Marking their Territory

TED WYMAN -- Winnipeg Sun

, Last Updated: 8:32 AM ET

ST. JOHN'S, Nfld. -- They are supposed to be the free space on the bingo card.

Somebody just forgot to tell that to the girls from the Yukon-Northwest Territories.

Kerry Koe's Yellowknife team has been an immense surprise so far at the Canadian women's curling championship, rattling off four wins and moving into contention for a playoff spot.

Only once in the history of the Scott Tournament of Hearts has a team from the north qualified for the playoffs, and that was way back in 1983.

IN THE FACE OF ODDS

Koe and her teammates Monique Gagnier, who throws last rock, Kelli Sharpe and Heather McCagg-Nystrom could do that this week, even in the face of odds pegged by some to be as long as 100-1.

"In a way it's better than if people were expecting us to do well," said Gagnier, a 30-year-old who is making her second Scott appearance.

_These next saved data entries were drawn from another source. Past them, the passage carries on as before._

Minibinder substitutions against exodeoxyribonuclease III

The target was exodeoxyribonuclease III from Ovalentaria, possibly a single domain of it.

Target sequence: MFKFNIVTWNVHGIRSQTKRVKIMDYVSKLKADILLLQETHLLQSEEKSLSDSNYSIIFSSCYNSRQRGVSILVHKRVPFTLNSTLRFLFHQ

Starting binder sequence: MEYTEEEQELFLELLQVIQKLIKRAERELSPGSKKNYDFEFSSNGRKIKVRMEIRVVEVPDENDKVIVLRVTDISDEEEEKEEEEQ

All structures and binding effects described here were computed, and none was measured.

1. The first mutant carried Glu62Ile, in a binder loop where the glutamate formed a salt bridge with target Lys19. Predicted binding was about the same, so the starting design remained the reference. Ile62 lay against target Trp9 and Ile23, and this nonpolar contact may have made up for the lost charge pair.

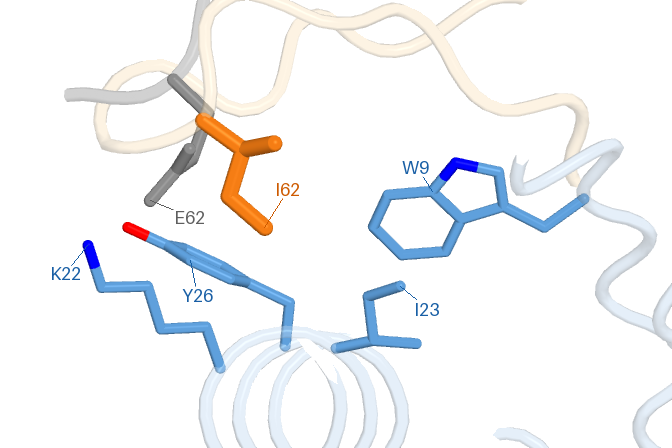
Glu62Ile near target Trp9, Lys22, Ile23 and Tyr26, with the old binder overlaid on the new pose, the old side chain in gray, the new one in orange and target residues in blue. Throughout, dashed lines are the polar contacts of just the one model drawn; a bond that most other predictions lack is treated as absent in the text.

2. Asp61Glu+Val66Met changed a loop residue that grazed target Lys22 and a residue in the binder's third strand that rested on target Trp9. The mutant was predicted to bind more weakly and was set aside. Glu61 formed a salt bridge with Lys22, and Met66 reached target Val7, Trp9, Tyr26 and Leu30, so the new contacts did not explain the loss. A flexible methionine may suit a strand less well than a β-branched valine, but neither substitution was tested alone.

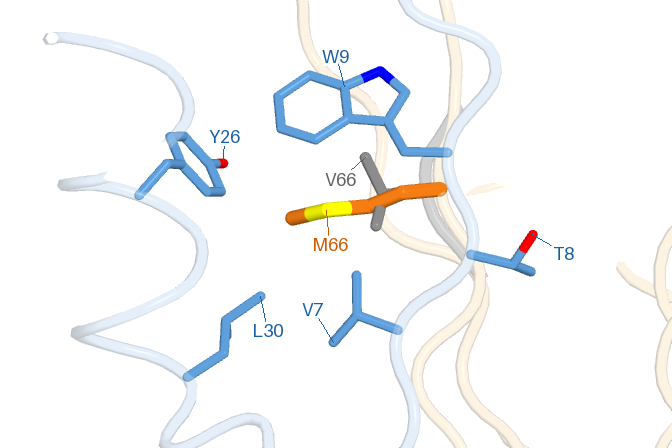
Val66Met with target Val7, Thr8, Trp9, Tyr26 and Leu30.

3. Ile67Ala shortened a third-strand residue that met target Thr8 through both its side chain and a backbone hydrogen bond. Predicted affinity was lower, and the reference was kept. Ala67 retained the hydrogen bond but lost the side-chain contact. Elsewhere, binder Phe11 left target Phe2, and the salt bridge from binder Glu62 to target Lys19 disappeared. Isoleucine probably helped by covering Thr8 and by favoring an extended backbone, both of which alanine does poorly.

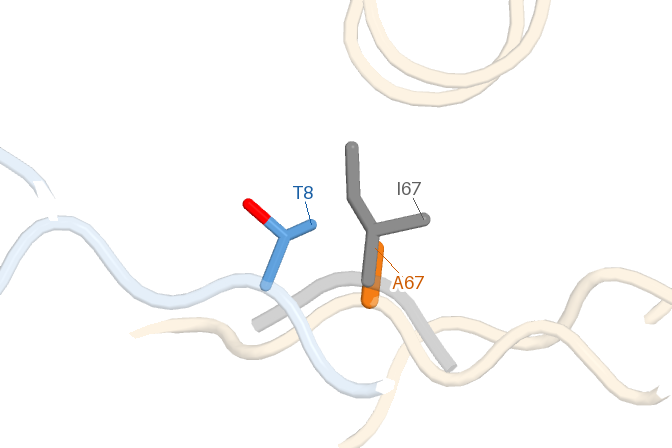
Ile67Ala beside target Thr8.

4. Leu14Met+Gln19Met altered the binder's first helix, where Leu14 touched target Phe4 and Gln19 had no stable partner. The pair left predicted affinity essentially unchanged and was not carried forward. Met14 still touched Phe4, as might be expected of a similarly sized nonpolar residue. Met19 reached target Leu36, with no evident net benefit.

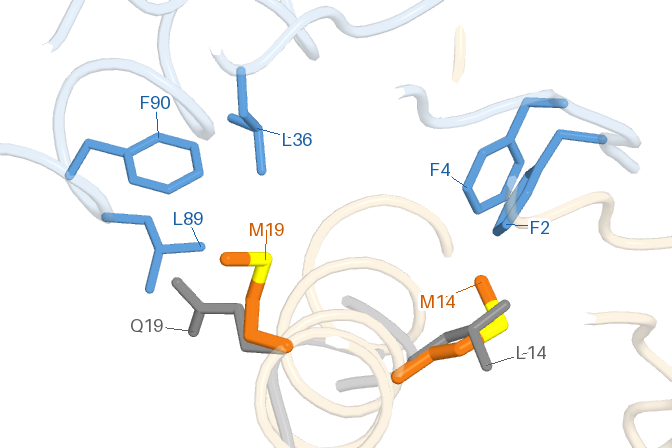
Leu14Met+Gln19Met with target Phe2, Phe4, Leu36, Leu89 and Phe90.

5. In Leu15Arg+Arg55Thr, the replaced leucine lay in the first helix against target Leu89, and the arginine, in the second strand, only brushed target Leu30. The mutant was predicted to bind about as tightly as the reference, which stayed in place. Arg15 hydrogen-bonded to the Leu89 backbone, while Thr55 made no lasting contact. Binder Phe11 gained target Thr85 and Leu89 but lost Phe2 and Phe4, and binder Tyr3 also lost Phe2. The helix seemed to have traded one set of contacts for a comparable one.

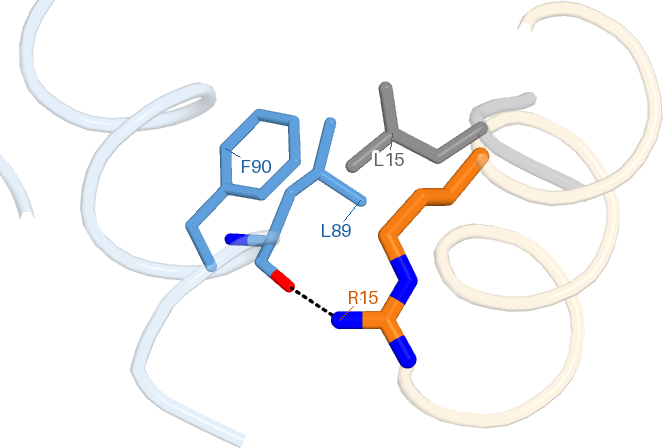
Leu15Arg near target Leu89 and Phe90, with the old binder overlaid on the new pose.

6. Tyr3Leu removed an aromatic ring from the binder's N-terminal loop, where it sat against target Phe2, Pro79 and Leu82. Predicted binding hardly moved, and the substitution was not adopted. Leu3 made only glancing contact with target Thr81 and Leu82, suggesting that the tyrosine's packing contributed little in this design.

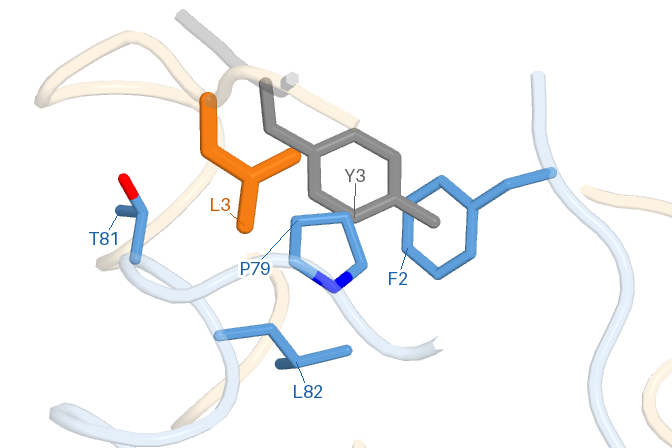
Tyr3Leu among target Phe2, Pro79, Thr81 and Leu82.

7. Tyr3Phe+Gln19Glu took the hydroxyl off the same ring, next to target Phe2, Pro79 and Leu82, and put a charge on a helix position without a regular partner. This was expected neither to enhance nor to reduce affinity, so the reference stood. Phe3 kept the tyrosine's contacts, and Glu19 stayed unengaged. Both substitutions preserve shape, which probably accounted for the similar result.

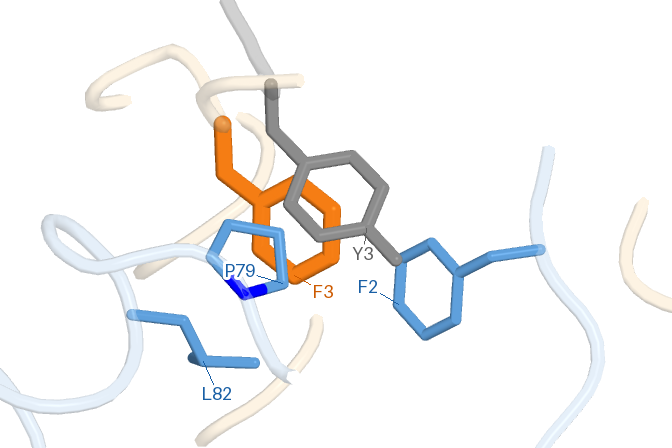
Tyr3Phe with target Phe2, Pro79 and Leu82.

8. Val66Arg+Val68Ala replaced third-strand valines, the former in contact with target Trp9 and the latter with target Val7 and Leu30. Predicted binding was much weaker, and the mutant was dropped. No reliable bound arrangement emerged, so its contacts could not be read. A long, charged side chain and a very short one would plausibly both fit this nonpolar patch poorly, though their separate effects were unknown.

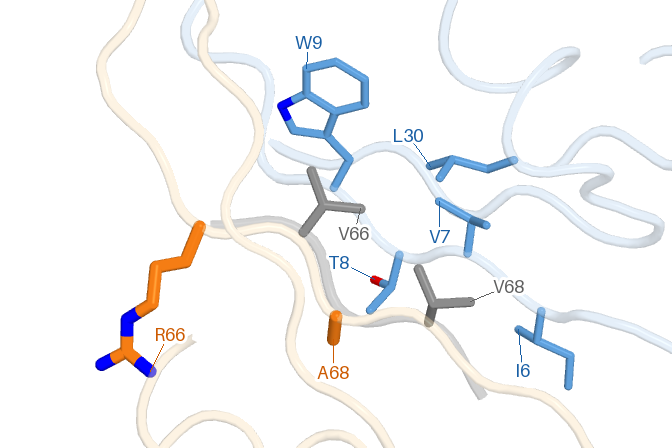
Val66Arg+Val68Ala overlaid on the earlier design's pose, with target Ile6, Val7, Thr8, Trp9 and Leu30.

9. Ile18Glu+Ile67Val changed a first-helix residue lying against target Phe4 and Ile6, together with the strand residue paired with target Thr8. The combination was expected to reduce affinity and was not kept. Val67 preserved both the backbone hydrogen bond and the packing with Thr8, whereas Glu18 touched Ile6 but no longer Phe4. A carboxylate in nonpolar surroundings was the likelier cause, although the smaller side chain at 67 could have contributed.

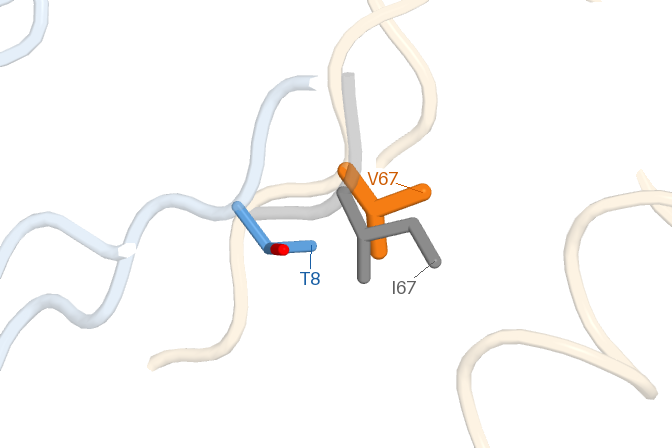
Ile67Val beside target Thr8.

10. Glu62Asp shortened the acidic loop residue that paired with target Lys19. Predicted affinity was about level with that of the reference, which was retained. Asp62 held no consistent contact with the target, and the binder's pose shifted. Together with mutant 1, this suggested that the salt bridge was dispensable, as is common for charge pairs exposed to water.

"(The curlers) are starting to show us respect. It's been said since the beginning of time that the Territories is a gimme game, but you can't really say that anymore."

Just getting to the Scott is an immense challenge when you live in the far north.

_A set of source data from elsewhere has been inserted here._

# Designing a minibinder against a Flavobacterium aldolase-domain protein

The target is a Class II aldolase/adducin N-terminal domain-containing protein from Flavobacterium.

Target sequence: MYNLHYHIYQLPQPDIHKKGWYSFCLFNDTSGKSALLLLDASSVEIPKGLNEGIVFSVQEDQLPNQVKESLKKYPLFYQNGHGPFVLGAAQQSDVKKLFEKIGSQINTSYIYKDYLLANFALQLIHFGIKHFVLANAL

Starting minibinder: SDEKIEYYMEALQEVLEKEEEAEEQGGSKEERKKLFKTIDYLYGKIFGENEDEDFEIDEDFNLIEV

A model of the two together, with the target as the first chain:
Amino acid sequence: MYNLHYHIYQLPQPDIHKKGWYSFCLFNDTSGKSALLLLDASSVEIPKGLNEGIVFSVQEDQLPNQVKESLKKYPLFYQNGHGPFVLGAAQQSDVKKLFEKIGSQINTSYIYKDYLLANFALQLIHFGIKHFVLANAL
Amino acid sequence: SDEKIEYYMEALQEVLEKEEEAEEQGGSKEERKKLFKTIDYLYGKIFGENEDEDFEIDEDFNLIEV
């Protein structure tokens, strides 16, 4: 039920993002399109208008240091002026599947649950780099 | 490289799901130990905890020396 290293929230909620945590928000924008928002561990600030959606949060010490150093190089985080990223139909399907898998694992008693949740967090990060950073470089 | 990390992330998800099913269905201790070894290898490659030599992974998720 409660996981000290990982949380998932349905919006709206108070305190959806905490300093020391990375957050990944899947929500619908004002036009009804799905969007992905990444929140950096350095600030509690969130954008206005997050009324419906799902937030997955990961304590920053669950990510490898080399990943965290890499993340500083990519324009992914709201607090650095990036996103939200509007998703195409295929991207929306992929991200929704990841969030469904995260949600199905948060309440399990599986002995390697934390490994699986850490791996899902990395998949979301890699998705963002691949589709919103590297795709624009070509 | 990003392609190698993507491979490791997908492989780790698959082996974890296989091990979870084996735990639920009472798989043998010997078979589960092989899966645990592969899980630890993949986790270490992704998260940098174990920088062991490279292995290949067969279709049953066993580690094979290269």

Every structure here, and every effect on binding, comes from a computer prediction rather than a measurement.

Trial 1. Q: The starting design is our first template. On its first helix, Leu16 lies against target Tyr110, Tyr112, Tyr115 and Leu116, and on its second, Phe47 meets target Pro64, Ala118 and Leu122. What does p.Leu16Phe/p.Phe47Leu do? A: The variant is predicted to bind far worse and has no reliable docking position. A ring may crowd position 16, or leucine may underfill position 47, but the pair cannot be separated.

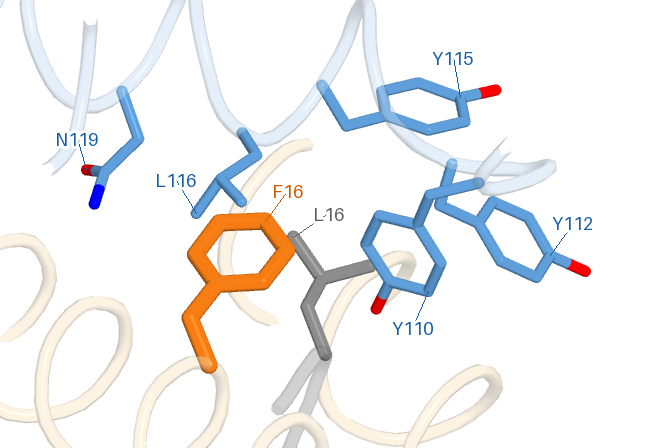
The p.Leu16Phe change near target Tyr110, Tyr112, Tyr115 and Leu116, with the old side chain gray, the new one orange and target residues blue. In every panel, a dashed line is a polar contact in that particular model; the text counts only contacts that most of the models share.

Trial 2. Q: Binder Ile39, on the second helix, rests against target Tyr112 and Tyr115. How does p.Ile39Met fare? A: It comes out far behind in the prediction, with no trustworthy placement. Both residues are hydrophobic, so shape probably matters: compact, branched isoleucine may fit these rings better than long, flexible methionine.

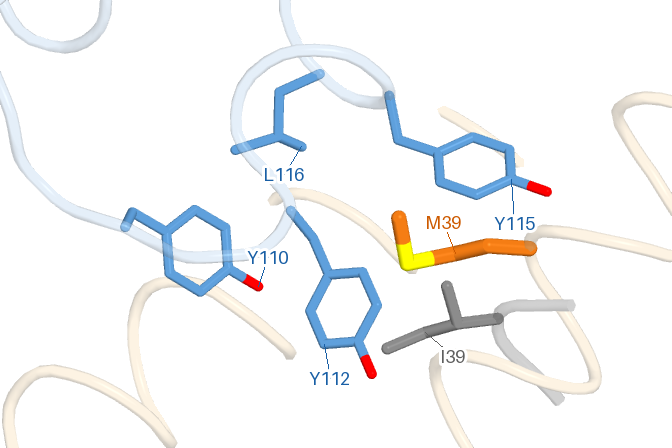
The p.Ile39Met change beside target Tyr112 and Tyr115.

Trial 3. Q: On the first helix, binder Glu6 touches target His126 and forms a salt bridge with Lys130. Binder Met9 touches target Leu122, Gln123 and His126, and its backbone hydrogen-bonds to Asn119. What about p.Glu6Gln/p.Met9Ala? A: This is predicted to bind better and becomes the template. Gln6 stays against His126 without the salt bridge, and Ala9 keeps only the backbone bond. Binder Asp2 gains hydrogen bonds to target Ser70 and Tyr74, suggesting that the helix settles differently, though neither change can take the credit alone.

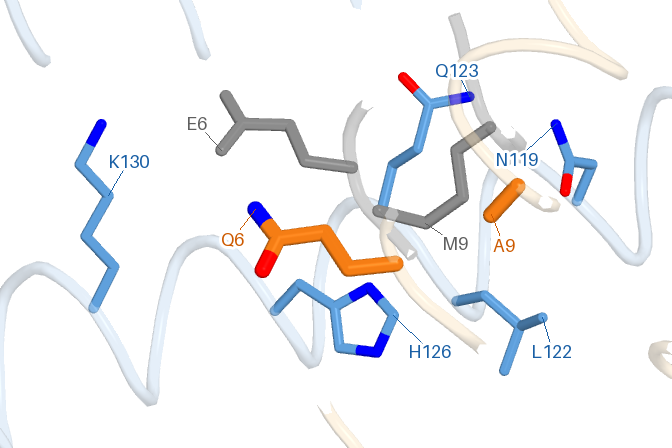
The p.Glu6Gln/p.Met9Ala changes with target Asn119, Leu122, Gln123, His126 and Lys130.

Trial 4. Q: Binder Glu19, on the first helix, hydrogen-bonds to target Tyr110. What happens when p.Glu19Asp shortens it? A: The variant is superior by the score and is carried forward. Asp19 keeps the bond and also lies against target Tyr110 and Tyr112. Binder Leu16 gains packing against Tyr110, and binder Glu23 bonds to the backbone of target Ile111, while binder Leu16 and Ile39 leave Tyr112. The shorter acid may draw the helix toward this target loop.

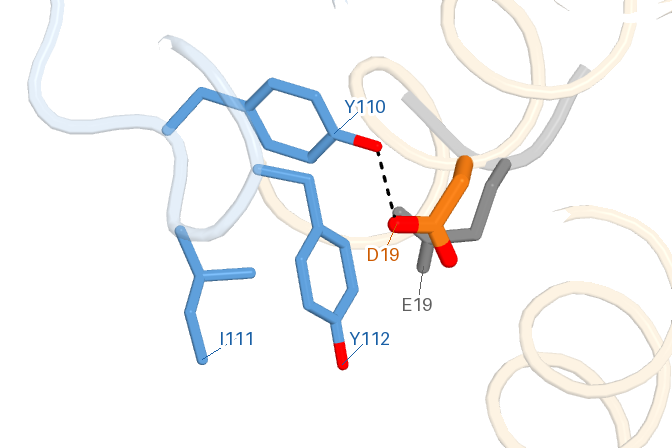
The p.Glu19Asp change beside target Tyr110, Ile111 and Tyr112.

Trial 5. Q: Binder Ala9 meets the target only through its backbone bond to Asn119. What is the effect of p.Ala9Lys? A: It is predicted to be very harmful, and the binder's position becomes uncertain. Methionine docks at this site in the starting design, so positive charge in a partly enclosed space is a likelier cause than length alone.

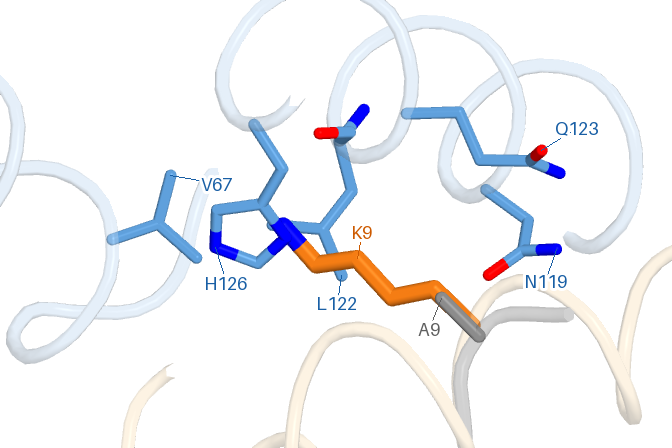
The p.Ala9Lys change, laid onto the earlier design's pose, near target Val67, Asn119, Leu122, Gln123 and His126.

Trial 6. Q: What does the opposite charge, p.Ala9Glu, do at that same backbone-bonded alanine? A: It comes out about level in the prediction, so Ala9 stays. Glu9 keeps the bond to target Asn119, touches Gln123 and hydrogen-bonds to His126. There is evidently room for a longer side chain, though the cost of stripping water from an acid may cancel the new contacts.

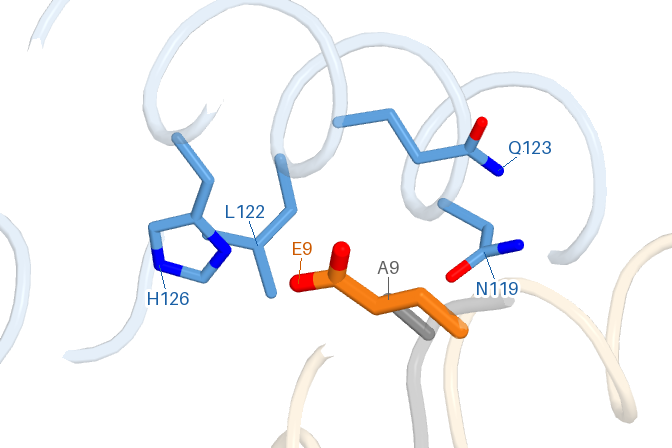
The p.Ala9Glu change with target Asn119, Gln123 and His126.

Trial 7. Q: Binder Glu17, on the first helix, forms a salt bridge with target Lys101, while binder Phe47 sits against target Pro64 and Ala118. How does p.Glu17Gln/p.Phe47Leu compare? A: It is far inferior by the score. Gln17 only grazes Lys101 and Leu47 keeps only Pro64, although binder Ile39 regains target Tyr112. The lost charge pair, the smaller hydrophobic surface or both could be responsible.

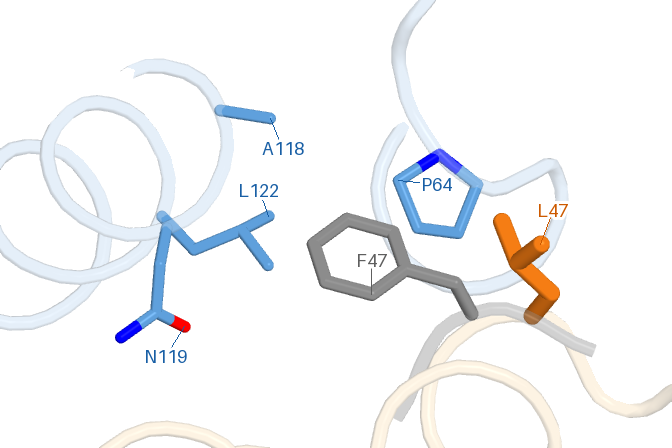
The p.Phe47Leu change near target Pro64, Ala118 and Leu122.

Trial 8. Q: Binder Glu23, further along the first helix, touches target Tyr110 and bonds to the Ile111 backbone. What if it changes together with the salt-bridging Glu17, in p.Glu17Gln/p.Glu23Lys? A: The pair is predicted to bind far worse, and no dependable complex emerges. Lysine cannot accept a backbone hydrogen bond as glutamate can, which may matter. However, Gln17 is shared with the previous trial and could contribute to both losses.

Koe and McCagg-Nystrom live in Yellowknife, while Gagnier resides in Hay River and Sharpe lives inside the Arctic Circle in Inuvik.

The team formed this year and played together only four times before coming to Newfoundland -- once at a bonspiel in Saskatoon and in three levels of territorial playdowns.

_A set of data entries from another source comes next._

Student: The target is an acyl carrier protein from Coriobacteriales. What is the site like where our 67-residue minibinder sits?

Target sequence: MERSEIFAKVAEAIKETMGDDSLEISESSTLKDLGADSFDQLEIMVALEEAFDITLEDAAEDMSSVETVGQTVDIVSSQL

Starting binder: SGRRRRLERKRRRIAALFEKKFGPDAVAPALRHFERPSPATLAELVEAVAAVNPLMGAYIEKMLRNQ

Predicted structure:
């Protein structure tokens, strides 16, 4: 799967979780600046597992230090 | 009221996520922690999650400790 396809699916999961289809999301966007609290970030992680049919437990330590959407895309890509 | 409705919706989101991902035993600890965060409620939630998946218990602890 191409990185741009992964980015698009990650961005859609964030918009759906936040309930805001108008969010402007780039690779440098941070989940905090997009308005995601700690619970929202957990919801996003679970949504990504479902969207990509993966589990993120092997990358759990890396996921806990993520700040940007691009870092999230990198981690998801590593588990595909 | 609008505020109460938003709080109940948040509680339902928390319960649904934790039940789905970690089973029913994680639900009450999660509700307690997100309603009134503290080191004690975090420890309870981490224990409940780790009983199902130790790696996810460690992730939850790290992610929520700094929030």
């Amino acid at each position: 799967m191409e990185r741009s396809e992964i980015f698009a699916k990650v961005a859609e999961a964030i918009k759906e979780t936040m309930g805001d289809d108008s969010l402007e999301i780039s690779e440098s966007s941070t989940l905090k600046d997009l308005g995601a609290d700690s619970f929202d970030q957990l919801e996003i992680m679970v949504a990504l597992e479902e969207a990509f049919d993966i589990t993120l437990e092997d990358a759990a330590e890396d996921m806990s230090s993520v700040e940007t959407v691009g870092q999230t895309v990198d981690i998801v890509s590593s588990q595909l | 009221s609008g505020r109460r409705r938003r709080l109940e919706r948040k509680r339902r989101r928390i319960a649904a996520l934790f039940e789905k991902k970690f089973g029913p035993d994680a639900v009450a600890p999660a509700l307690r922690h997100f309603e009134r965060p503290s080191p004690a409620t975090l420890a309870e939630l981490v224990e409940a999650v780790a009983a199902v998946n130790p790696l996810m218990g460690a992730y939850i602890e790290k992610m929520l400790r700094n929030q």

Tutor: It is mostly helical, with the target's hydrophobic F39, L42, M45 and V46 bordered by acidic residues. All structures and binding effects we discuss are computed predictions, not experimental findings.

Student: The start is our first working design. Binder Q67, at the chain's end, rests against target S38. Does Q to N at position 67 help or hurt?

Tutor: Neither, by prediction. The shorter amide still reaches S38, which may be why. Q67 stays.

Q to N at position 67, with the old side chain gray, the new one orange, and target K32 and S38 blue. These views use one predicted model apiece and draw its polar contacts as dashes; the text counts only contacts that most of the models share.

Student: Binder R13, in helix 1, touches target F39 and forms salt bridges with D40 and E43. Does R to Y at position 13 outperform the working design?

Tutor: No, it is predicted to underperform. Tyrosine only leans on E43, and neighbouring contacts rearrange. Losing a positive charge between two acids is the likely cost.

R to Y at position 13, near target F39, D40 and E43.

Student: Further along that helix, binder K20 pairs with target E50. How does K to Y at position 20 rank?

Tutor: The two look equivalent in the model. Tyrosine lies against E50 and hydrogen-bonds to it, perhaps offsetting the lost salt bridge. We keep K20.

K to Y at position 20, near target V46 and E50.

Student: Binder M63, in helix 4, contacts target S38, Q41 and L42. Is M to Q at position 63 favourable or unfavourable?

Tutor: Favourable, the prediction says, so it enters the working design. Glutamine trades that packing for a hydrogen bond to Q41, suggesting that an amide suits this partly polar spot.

"This is only our fifth competition curling together, because we don't get to meet up as often as we'd like," Gagnier said.

"It costs us a lot of money. Sponsorship is big, and it's hard to get sponsors in the north, but we've got some great ones, and it helps us so much. We wouldn't be able to afford it otherwise."

The team qualified for nationals by winning an eight-team territorial championship and then the four-team Yukon-Territorial playdown in Whitehorse.

"A ticket to Whitehorse is $1,200, and there are five of us flying there, so you really want to win when you get to those playdowns," Gagnier said.

"We may not get the big games all the time, but there are other ways that we've been conditioning and practising and working our way up to this."

NEWTS

The "Newts," as they are affectionately called in curling circles, have been turning heads all this week, with their ability to play the game and their fun-loving attitude, which comes through in their love for dancing between ends, high-fiving after every good shot and even participating in the Heart Stop Idol contest in the pub.

"It's part of what our team needs to get pumped up for a game," Gagnier said. "We need to stay up and bubbly. If we get too intense and too quiet, then we're not shooting well."

Things will get considerably tougher for the Koe foursome down the stretch, with games against Manitoba, Saskatchewan, B.C. and Canada.

Still, they are not intimidated.

"We're curling well and we can shoot just as well as anyone out there," Gagnier said. "We'd like to make playoffs and just keep going."

If the run does end in the next few days, will the girls go home happy, knowing they proved a lot of people wrong?

"Nope. We want to win, no question about it, and I think we can. We know we can."